To that end, Alperovitch will moderate an insider's panel at RSA 2012 on data and surveillance warfare over the net. Alperovitch’s years of research into these threats and vulnerabilities made news in August with the release of his McAfee report on wide-scale IP compromise among the Fortune Global 2000.
RSA Panel Title: Cyber Battlefield: The Future of Conflict (for a full list of RSA events & presenters visit here).
Moderator: Dmitri Alperovitch President, Asymmetric Cyber Operations LLC
Panelists: Martin Libicki Senior Scientist, RAND; James Lewis Senior Fellow & Program Director, Center for Strategic and International Studies; Adam Segal Senior Fellow for Counterterrorism & National Security Studies, Council on Foreign Relations
Scheduled Date(s)/Time(s): Wednesday, February 29, 08:00 a.m., Room 103
Session Length: 70 minutes
Session Abstract: Panel of leading experts in the field will explore complex policy issues tied to conflict in cyberspace.
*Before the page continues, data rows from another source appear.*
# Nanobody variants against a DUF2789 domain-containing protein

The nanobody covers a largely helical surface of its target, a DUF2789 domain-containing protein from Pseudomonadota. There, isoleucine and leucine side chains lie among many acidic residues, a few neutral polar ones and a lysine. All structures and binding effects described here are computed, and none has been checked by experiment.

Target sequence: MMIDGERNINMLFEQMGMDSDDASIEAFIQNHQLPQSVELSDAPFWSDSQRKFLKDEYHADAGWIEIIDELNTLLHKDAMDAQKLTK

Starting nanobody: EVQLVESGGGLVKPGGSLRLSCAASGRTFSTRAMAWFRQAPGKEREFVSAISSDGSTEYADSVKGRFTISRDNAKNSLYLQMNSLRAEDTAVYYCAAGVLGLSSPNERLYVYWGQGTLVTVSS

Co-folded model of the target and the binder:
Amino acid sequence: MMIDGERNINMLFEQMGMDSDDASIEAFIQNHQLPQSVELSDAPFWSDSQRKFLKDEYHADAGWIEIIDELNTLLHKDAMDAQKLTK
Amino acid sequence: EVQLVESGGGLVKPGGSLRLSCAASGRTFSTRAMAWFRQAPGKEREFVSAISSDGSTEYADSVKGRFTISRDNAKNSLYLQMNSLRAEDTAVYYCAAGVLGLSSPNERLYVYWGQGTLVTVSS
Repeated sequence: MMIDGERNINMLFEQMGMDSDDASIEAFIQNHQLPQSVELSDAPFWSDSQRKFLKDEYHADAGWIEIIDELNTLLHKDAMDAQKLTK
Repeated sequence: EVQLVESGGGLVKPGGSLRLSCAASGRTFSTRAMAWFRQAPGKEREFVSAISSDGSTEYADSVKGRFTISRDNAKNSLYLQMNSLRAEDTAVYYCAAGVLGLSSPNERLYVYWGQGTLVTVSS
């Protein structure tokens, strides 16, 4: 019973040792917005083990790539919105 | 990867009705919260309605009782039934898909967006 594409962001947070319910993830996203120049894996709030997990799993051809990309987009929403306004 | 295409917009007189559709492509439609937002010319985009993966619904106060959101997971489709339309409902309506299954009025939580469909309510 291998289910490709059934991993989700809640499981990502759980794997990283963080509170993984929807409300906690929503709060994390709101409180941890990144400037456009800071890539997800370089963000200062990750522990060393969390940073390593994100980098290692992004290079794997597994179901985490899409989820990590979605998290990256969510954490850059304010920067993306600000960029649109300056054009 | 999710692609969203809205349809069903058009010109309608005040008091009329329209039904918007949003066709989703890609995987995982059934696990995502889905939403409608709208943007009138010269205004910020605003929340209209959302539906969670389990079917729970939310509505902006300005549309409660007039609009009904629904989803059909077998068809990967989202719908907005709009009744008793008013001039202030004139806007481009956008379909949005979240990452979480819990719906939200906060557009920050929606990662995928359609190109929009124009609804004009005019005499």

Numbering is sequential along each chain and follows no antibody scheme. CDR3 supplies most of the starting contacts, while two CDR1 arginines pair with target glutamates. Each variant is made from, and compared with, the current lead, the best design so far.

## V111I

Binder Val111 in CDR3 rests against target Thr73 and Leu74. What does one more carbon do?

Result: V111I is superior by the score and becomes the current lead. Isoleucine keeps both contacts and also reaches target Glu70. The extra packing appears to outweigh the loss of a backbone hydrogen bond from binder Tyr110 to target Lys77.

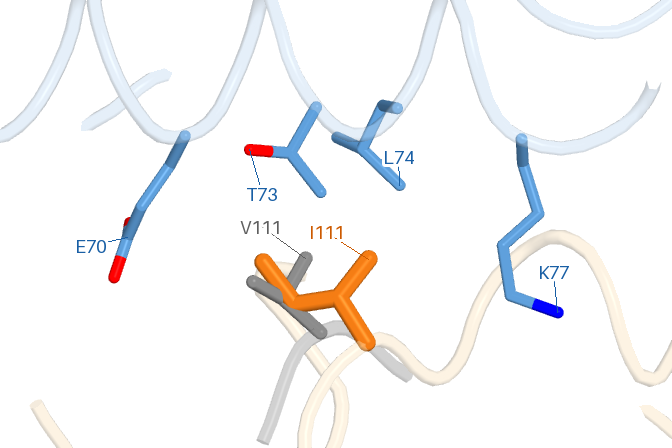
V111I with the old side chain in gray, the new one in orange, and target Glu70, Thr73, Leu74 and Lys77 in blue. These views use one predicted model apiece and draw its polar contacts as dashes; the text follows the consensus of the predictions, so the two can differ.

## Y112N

The session will discuss the current state of nation-state espionage, armed reconnaissance and cyber warfare operations, the evolution in strategic cyber deterrence doctrines and review the diplomatic initiatives to establish norms of behavior in cyberspace between US, Russia and China.
Prerequisite knowledge: The audience must understand the technical challenges of attribution, the impact cyber attacks can cause to national critical infrastructure, financial system and military readiness. They must be familiar with recent major nation-state attributable cyber-attacks and be aware of the current state of national security policy in cyberspace Session learning objectives We would like the audience to recognize the dramatic national and economic security impact of today's pervasive nation-state sponsored cyber espionage attacks and evaluate the potential diplomatic and military solutions to this problem. The panel will also provide an overview of the cyber war doctrines of US, Russia and China and the impact of the militarization of cyberspace on commercial and government sectors of the global economy. Finally, we will demonstrate that attribution is not an unsolvable problem in cyber and that diplomatic approaches are possible to help resolve what remains as a very challenging technical problem.